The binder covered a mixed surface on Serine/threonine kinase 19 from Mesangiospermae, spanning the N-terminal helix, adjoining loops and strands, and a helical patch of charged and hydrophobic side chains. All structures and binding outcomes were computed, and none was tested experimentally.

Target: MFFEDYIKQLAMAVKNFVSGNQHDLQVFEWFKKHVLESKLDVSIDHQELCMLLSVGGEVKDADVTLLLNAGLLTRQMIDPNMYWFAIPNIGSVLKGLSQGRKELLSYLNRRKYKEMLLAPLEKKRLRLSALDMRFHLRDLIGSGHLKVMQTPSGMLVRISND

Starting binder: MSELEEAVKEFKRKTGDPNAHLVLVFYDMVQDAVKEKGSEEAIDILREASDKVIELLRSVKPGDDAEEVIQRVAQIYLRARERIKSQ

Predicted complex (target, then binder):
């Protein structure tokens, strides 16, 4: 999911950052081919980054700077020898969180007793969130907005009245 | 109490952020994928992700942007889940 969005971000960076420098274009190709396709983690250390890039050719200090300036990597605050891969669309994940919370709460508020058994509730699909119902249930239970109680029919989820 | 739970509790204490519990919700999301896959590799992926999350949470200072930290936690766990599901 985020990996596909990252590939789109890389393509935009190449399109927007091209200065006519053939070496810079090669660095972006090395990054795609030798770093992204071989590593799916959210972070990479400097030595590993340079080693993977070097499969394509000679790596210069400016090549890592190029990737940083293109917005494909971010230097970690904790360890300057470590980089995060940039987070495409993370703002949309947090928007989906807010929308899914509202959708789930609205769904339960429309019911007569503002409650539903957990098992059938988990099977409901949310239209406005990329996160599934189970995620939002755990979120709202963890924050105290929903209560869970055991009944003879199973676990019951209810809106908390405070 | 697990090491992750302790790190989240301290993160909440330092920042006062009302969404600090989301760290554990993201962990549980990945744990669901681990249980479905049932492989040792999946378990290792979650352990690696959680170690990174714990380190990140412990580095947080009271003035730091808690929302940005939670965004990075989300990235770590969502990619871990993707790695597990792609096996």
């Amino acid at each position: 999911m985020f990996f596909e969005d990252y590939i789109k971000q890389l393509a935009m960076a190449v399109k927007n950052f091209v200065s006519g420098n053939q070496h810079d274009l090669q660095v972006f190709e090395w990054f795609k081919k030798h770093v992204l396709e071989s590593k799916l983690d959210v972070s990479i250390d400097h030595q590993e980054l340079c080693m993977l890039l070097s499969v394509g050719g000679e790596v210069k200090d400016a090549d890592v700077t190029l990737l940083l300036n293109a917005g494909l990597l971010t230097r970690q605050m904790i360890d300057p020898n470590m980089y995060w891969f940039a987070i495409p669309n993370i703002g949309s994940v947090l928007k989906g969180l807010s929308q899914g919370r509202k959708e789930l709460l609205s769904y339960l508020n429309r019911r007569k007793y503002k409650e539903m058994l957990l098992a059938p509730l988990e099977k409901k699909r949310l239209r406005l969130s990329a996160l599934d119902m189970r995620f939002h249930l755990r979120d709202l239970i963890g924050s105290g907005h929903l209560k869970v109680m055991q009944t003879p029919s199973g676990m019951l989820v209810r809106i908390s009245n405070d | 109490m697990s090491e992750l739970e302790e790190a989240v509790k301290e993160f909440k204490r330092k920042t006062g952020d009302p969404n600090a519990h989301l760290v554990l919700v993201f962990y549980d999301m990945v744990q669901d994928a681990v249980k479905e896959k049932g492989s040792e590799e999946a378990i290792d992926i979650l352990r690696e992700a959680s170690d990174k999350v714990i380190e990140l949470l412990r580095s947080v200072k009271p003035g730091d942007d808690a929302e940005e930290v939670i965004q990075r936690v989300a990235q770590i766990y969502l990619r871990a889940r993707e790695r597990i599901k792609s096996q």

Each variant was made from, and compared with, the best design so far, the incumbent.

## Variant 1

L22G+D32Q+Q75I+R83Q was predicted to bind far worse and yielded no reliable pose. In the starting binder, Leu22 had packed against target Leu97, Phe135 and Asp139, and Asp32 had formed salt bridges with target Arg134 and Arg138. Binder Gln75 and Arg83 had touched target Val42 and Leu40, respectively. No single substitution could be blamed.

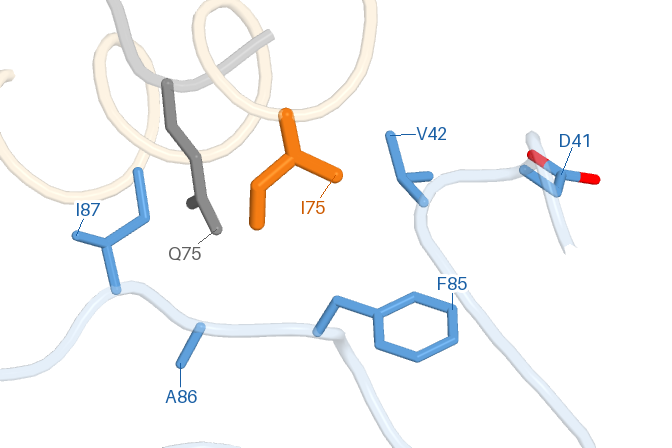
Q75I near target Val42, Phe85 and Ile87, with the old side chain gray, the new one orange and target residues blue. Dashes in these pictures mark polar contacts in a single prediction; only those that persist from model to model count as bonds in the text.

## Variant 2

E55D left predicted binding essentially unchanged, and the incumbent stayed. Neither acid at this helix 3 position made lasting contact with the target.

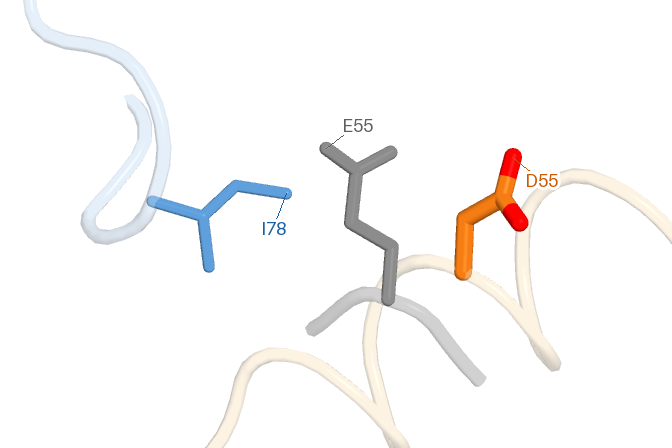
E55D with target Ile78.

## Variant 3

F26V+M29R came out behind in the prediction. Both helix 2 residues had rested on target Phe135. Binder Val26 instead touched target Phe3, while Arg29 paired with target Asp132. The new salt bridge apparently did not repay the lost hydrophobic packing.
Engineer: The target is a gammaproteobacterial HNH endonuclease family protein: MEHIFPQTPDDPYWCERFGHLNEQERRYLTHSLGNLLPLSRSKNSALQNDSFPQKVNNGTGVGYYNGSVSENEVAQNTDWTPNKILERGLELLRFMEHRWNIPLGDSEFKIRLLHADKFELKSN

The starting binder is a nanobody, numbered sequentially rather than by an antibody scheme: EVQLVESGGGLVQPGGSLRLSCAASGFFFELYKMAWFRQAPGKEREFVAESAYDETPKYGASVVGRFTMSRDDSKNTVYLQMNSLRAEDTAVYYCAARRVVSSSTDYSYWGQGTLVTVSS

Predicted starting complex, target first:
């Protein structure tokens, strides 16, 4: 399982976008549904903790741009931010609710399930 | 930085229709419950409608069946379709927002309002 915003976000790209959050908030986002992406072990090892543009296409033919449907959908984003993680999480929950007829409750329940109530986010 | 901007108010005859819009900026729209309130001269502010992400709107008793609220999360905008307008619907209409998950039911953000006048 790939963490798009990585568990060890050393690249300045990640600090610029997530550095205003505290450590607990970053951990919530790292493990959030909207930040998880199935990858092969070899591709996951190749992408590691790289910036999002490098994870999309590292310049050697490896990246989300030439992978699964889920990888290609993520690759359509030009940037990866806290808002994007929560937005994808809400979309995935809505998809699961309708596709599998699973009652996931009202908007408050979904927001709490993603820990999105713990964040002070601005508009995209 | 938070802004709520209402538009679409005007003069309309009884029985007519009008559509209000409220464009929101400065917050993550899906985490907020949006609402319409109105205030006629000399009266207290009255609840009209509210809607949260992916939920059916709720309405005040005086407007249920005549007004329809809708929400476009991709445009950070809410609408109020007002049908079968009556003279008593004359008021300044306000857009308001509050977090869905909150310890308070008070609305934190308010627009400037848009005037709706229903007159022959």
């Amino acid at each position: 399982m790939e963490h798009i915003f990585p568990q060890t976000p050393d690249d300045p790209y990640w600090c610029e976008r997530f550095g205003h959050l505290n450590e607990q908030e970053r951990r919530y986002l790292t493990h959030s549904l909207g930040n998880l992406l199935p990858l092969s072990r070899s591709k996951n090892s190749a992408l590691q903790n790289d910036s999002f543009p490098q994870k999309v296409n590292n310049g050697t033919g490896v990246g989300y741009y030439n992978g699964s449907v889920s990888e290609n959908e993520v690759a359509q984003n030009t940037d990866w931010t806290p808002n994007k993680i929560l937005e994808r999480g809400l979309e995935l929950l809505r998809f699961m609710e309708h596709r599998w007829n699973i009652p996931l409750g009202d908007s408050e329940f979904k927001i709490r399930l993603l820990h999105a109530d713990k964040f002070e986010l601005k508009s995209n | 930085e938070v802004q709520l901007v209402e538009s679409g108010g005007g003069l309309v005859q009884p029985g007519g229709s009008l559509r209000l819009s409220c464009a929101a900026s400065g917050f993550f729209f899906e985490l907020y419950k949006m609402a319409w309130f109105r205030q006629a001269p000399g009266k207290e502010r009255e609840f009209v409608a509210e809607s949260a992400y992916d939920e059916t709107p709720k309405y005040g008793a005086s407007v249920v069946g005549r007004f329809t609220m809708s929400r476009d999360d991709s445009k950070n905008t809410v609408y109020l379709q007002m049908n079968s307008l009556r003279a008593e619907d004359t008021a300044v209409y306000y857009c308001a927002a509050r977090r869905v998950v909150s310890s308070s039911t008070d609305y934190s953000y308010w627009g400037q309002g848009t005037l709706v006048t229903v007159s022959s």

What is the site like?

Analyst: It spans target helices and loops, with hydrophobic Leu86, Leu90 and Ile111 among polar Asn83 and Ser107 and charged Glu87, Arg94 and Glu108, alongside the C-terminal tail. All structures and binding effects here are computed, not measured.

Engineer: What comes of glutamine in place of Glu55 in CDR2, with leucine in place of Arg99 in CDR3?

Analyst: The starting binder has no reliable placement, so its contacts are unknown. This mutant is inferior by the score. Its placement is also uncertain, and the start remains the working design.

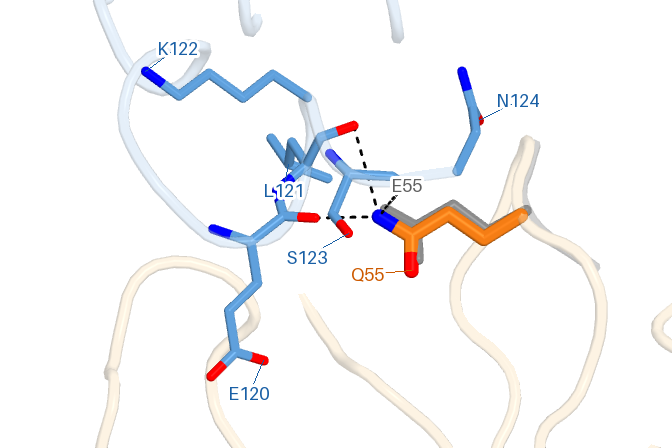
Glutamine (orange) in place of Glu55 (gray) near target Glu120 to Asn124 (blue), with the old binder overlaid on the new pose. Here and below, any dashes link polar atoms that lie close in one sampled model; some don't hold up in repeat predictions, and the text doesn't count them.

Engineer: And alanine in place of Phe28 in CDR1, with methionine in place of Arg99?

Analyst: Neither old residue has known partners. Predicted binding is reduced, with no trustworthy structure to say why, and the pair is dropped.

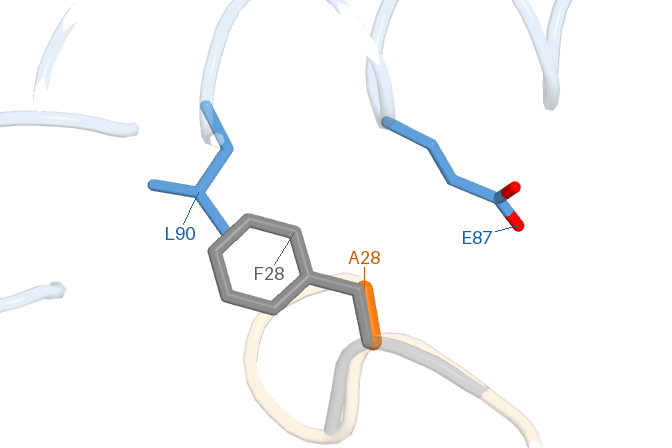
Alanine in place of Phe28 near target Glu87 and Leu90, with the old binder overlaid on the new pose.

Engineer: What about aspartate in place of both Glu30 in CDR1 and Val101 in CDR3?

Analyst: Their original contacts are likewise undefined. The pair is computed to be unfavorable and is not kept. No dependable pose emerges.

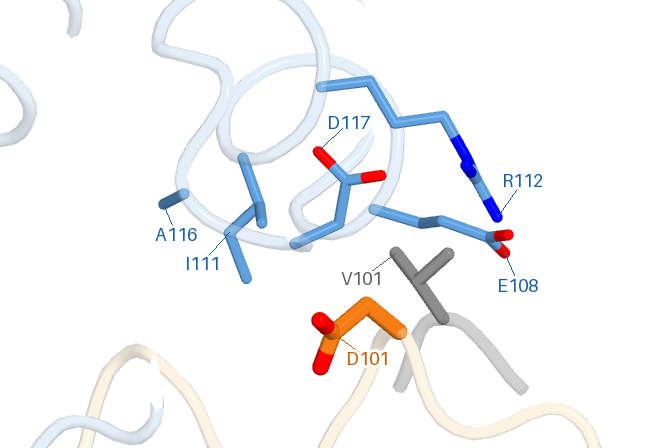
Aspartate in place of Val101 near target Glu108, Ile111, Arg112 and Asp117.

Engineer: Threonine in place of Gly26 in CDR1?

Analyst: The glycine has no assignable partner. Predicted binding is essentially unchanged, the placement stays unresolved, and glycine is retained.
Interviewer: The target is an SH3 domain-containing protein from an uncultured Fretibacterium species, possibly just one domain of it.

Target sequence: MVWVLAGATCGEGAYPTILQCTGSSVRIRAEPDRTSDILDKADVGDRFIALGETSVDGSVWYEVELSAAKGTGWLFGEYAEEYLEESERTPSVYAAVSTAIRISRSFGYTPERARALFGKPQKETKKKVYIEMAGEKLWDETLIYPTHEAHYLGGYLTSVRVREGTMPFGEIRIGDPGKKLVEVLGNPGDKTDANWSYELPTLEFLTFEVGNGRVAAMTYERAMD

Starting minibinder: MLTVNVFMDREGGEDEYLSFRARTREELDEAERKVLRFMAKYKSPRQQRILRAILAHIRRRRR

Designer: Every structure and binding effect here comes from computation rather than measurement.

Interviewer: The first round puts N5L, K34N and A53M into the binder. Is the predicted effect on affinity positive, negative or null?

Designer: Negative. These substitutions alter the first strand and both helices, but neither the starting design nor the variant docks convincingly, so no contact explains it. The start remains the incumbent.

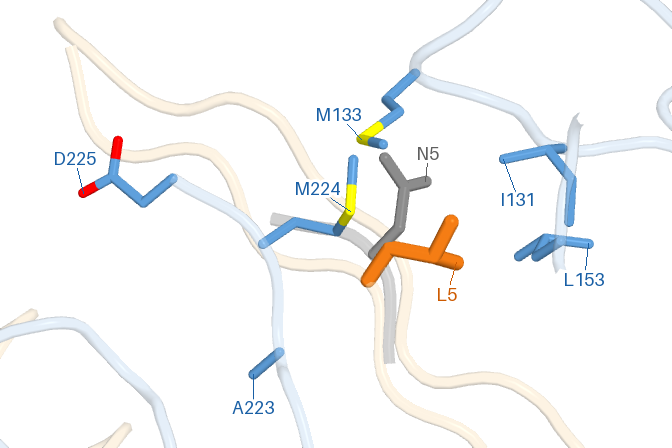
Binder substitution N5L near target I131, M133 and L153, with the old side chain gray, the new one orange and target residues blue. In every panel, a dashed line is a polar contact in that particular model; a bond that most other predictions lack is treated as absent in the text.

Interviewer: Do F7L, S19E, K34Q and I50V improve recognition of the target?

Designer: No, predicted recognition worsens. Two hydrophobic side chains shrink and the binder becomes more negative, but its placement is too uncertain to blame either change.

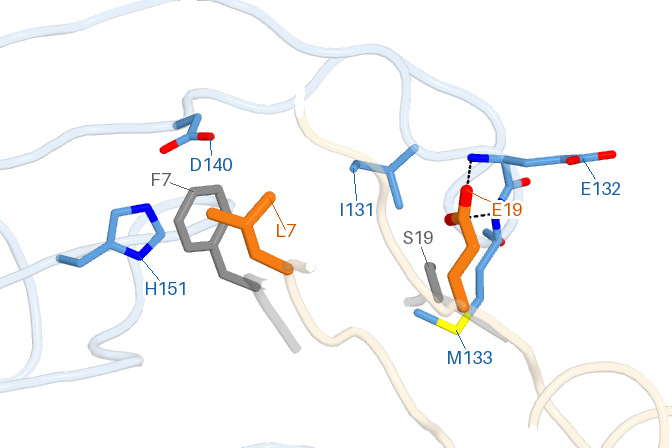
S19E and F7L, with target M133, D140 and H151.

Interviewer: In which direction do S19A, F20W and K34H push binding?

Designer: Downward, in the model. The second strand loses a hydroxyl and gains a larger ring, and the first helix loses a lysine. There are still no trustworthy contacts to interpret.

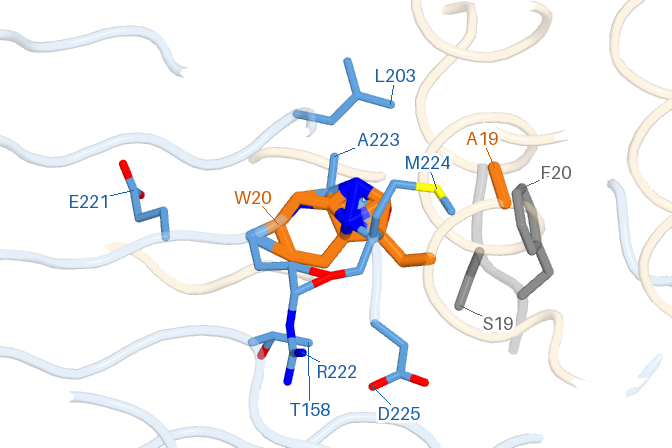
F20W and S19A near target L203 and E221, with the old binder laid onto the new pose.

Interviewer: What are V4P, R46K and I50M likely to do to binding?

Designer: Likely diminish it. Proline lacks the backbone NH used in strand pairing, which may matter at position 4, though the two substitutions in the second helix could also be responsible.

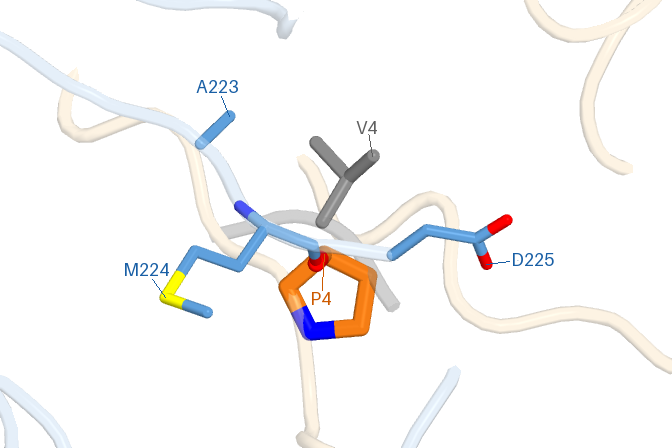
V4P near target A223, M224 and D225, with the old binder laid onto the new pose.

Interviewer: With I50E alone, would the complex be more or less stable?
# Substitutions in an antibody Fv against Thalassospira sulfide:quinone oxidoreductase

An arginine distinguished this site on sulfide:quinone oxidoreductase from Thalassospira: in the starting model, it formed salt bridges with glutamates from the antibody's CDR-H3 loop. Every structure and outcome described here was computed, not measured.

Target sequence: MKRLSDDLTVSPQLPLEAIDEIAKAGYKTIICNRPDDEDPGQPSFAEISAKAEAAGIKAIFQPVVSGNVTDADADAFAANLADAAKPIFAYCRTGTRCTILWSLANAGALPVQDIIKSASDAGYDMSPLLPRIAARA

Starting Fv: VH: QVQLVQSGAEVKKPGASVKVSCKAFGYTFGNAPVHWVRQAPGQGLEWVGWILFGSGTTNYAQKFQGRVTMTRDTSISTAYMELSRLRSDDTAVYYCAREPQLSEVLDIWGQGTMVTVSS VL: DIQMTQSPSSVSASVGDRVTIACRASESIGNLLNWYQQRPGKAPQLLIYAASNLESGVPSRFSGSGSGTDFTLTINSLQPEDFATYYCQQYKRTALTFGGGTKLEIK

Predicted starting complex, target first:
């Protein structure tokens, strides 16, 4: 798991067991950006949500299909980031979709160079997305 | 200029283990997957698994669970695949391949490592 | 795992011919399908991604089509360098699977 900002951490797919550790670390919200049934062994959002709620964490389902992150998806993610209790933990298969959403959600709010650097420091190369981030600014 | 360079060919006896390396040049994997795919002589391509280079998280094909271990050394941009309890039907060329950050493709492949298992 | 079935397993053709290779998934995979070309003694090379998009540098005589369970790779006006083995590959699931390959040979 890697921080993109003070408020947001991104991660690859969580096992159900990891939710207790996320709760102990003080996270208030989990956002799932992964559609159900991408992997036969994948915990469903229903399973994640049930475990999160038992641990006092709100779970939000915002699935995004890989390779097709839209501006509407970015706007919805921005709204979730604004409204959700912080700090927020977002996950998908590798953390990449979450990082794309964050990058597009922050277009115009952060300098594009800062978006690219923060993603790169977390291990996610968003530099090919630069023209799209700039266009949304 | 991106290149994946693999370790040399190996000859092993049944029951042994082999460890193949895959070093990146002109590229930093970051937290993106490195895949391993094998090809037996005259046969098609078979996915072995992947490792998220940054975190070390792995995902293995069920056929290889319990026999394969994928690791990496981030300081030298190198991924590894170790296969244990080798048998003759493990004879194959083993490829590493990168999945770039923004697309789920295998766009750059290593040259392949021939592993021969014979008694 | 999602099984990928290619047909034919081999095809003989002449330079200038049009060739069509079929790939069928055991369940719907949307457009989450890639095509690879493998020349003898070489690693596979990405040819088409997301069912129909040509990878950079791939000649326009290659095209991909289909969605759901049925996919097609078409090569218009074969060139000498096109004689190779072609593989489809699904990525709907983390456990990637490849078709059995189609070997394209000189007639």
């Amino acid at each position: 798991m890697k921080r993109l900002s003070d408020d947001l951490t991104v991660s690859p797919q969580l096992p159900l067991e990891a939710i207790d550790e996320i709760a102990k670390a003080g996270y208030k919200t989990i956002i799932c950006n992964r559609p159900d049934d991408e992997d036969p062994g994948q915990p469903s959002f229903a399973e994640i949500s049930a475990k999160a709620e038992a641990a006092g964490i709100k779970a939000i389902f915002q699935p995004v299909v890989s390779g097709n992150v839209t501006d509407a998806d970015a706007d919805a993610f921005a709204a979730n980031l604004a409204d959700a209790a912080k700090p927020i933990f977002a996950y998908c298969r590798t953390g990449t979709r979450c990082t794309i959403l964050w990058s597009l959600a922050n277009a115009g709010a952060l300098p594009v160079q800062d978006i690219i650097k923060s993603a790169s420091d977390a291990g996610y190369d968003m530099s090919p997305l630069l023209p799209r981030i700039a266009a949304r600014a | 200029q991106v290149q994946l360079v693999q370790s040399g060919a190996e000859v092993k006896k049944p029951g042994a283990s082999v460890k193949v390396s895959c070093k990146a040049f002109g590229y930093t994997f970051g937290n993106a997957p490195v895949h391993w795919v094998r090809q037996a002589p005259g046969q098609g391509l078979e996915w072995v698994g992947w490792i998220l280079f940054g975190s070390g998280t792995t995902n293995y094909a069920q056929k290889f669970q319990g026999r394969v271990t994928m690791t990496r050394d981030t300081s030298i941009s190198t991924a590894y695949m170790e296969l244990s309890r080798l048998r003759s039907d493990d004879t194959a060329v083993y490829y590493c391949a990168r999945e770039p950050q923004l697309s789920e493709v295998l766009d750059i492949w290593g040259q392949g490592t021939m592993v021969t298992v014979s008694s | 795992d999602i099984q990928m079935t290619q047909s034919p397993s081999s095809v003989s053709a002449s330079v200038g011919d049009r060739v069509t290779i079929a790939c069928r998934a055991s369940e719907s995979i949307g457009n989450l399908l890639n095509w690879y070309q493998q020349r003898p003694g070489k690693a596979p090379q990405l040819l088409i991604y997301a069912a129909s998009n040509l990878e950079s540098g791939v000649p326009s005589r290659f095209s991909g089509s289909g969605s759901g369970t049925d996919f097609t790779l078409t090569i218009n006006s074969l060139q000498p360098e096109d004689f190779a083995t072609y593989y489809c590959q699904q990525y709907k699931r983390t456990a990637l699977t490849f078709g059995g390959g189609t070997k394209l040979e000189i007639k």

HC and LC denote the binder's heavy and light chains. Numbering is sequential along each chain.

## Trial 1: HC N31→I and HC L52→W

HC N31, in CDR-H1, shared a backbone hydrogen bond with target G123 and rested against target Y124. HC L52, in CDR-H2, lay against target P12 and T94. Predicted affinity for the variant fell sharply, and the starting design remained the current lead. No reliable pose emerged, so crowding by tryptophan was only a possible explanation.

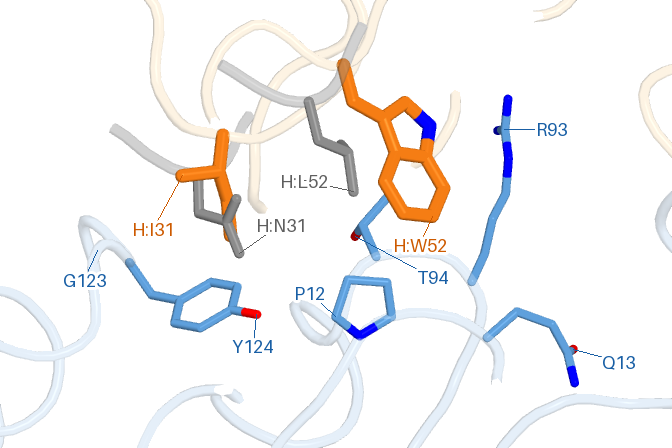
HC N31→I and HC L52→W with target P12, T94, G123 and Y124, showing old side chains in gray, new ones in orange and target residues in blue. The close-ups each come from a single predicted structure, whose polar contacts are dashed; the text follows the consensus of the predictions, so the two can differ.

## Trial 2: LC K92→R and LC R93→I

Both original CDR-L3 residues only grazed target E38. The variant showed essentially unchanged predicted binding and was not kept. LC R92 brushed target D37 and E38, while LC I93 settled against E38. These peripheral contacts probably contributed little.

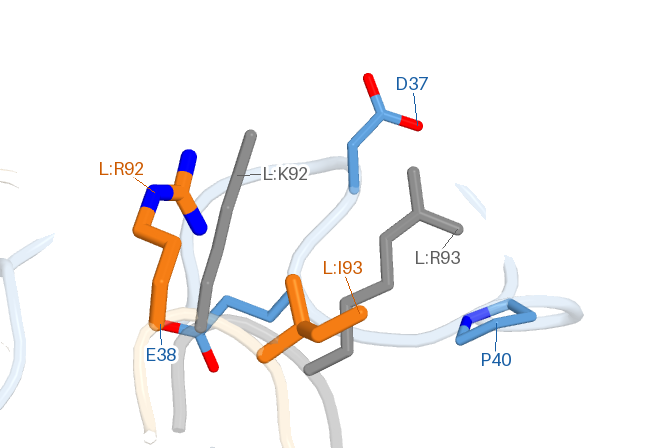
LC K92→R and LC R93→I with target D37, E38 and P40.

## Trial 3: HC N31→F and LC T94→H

◆ ◆ ◆ ◆

▶ _WORK REQUEST_: In the listing above, find the line with "Analyst: The starting" and the line with "Glutamine (orange) in". Set down both and every line between them, minus the pictures.

▶ _SOLVED EXERCISE_:
Analyst: The starting binder has no reliable placement, so its contacts are unknown. This mutant is inferior by the score. Its placement is also uncertain, and the start remains the working design.

Glutamine (orange) in place of Glu55 (gray) near target Glu120 to Asn124 (blue), with the old binder overlaid on the new pose. Here and below, any dashes link polar atoms that lie close in one sampled model; some don't hold up in repeat predictions, and the text doesn't count them.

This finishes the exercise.